- _ABOUT THIS TASK_: Every record below must be copied exactly, with images dropped.

[Dataset items]
※
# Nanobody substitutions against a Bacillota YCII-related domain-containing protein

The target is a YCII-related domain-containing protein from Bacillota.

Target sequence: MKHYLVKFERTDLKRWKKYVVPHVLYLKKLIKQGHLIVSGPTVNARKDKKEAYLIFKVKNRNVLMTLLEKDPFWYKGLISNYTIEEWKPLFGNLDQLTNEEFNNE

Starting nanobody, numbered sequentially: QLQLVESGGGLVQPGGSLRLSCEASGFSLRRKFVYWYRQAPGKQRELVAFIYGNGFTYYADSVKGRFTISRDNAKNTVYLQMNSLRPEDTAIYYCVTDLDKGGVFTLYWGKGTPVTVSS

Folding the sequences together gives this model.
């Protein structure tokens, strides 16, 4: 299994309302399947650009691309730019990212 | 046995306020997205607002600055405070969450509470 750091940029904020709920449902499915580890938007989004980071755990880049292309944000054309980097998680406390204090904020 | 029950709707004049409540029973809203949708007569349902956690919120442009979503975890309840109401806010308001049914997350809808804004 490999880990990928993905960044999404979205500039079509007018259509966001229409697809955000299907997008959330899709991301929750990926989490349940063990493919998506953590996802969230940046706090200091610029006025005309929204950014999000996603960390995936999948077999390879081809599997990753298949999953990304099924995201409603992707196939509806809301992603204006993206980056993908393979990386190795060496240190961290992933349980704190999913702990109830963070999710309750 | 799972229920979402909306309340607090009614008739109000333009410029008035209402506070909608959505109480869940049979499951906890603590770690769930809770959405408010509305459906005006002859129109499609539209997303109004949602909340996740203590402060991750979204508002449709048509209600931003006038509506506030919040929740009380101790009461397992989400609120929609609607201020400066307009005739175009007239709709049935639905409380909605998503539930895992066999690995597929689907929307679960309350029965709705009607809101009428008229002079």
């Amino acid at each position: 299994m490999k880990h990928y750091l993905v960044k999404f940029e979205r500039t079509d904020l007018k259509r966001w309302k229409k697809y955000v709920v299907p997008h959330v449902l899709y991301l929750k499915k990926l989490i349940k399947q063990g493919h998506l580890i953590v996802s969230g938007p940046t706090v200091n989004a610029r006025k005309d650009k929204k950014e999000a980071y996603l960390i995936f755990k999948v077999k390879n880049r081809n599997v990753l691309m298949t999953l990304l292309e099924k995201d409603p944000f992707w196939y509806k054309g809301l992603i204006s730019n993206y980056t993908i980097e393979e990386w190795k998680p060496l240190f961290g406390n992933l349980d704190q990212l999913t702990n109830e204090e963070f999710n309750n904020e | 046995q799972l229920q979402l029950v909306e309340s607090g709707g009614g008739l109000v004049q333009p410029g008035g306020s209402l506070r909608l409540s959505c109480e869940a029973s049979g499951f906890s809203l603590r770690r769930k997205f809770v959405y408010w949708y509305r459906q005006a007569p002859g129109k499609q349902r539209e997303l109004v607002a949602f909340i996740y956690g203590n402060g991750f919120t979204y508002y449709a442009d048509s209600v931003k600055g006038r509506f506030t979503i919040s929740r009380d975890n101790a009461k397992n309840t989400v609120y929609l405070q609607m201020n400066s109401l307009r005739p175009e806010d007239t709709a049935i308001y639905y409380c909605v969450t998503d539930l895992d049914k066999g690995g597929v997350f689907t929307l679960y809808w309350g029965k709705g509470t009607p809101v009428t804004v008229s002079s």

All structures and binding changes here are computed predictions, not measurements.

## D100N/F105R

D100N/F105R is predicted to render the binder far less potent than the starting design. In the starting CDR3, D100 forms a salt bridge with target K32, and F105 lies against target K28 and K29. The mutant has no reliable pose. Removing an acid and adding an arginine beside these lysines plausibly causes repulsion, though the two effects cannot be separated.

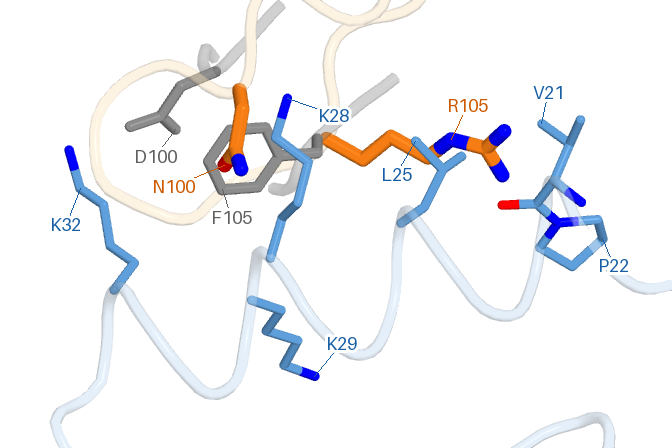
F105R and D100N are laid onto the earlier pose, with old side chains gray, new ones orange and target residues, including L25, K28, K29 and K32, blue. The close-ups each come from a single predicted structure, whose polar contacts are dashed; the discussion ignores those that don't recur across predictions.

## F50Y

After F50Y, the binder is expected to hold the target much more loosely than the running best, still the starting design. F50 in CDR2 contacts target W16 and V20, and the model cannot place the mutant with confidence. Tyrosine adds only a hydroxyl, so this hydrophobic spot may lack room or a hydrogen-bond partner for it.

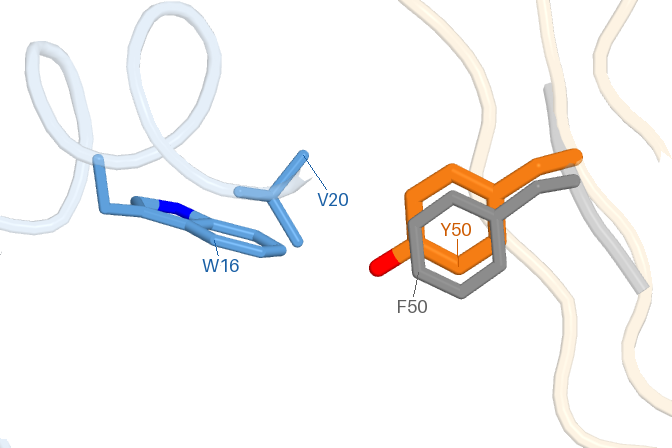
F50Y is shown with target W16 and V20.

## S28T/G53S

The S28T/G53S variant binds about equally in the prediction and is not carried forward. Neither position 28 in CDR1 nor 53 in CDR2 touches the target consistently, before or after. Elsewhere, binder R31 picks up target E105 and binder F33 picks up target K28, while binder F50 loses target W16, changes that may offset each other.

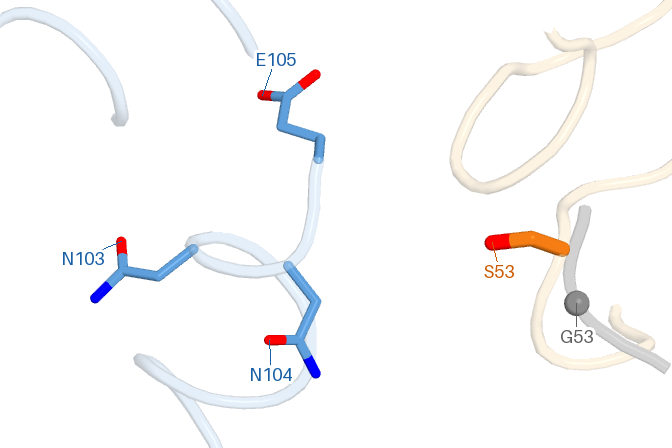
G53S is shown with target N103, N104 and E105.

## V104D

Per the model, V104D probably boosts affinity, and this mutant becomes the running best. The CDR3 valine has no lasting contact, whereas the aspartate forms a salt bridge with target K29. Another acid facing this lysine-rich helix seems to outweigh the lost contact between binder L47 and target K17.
※
- _WRITTEN RESPONSE_:
# Nanobody substitutions against a Bacillota YCII-related domain-containing protein

The target is a YCII-related domain-containing protein from Bacillota.

Target sequence: MKHYLVKFERTDLKRWKKYVVPHVLYLKKLIKQGHLIVSGPTVNARKDKKEAYLIFKVKNRNVLMTLLEKDPFWYKGLISNYTIEEWKPLFGNLDQLTNEEFNNE

Starting nanobody, numbered sequentially: QLQLVESGGGLVQPGGSLRLSCEASGFSLRRKFVYWYRQAPGKQRELVAFIYGNGFTYYADSVKGRFTISRDNAKNTVYLQMNSLRPEDTAIYYCVTDLDKGGVFTLYWGKGTPVTVSS

Folding the sequences together gives this model.
């Protein structure tokens, strides 16, 4: 299994309302399947650009691309730019990212 | 046995306020997205607002600055405070969450509470 750091940029904020709920449902499915580890938007989004980071755990880049292309944000054309980097998680406390204090904020 | 029950709707004049409540029973809203949708007569349902956690919120442009979503975890309840109401806010308001049914997350809808804004 490999880990990928993905960044999404979205500039079509007018259509966001229409697809955000299907997008959330899709991301929750990926989490349940063990493919998506953590996802969230940046706090200091610029006025005309929204950014999000996603960390995936999948077999390879081809599997990753298949999953990304099924995201409603992707196939509806809301992603204006993206980056993908393979990386190795060496240190961290992933349980704190999913702990109830963070999710309750 | 799972229920979402909306309340607090009614008739109000333009410029008035209402506070909608959505109480869940049979499951906890603590770690769930809770959405408010509305459906005006002859129109499609539209997303109004949602909340996740203590402060991750979204508002449709048509209600931003006038509506506030919040929740009380101790009461397992989400609120929609609607201020400066307009005739175009007239709709049935639905409380909605998503539930895992066999690995597929689907929307679960309350029965709705009607809101009428008229002079």
């Amino acid at each position: 299994m490999k880990h990928y750091l993905v960044k999404f940029e979205r500039t079509d904020l007018k259509r966001w309302k229409k697809y955000v709920v299907p997008h959330v449902l899709y991301l929750k499915k990926l989490i349940k399947q063990g493919h998506l580890i953590v996802s969230g938007p940046t706090v200091n989004a610029r006025k005309d650009k929204k950014e999000a980071y996603l960390i995936f755990k999948v077999k390879n880049r081809n599997v990753l691309m298949t999953l990304l292309e099924k995201d409603p944000f992707w196939y509806k054309g809301l992603i204006s730019n993206y980056t993908i980097e393979e990386w190795k998680p060496l240190f961290g406390n992933l349980d704190q990212l999913t702990n109830e204090e963070f999710n309750n904020e | 046995q799972l229920q979402l029950v909306e309340s607090g709707g009614g008739l109000v004049q333009p410029g008035g306020s209402l506070r909608l409540s959505c109480e869940a029973s049979g499951f906890s809203l603590r770690r769930k997205f809770v959405y408010w949708y509305r459906q005006a007569p002859g129109k499609q349902r539209e997303l109004v607002a949602f909340i996740y956690g203590n402060g991750f919120t979204y508002y449709a442009d048509s209600v931003k600055g006038r509506f506030t979503i919040s929740r009380d975890n101790a009461k397992n309840t989400v609120y929609l405070q609607m201020n400066s109401l307009r005739p175009e806010d007239t709709a049935i308001y639905y409380c909605v969450t998503d539930l895992d049914k066999g690995g597929v997350f689907t929307l679960y809808w309350g029965k709705g509470t009607p809101v009428t804004v008229s002079s």

All structures and binding changes here are computed predictions, not measurements.

## D100N/F105R

D100N/F105R is predicted to render the binder far less potent than the starting design. In the starting CDR3, D100 forms a salt bridge with target K32, and F105 lies against target K28 and K29. The mutant has no reliable pose. Removing an acid and adding an arginine beside these lysines plausibly causes repulsion, though the two effects cannot be separated.

F105R and D100N are laid onto the earlier pose, with old side chains gray, new ones orange and target residues, including L25, K28, K29 and K32, blue. The close-ups each come from a single predicted structure, whose polar contacts are dashed; the discussion ignores those that don't recur across predictions.

## F50Y

After F50Y, the binder is expected to hold the target much more loosely than the running best, still the starting design. F50 in CDR2 contacts target W16 and V20, and the model cannot place the mutant with confidence. Tyrosine adds only a hydroxyl, so this hydrophobic spot may lack room or a hydrogen-bond partner for it.

F50Y is shown with target W16 and V20.

## S28T/G53S

The S28T/G53S variant binds about equally in the prediction and is not carried forward. Neither position 28 in CDR1 nor 53 in CDR2 touches the target consistently, before or after. Elsewhere, binder R31 picks up target E105 and binder F33 picks up target K28, while binder F50 loses target W16, changes that may offset each other.

G53S is shown with target N103, N104 and E105.

## V104D

Per the model, V104D probably boosts affinity, and this mutant becomes the running best. The CDR3 valine has no lasting contact, whereas the aspartate forms a salt bridge with target K29. Another acid facing this lysine-rich helix seems to outweigh the lost contact between binder L47 and target K17.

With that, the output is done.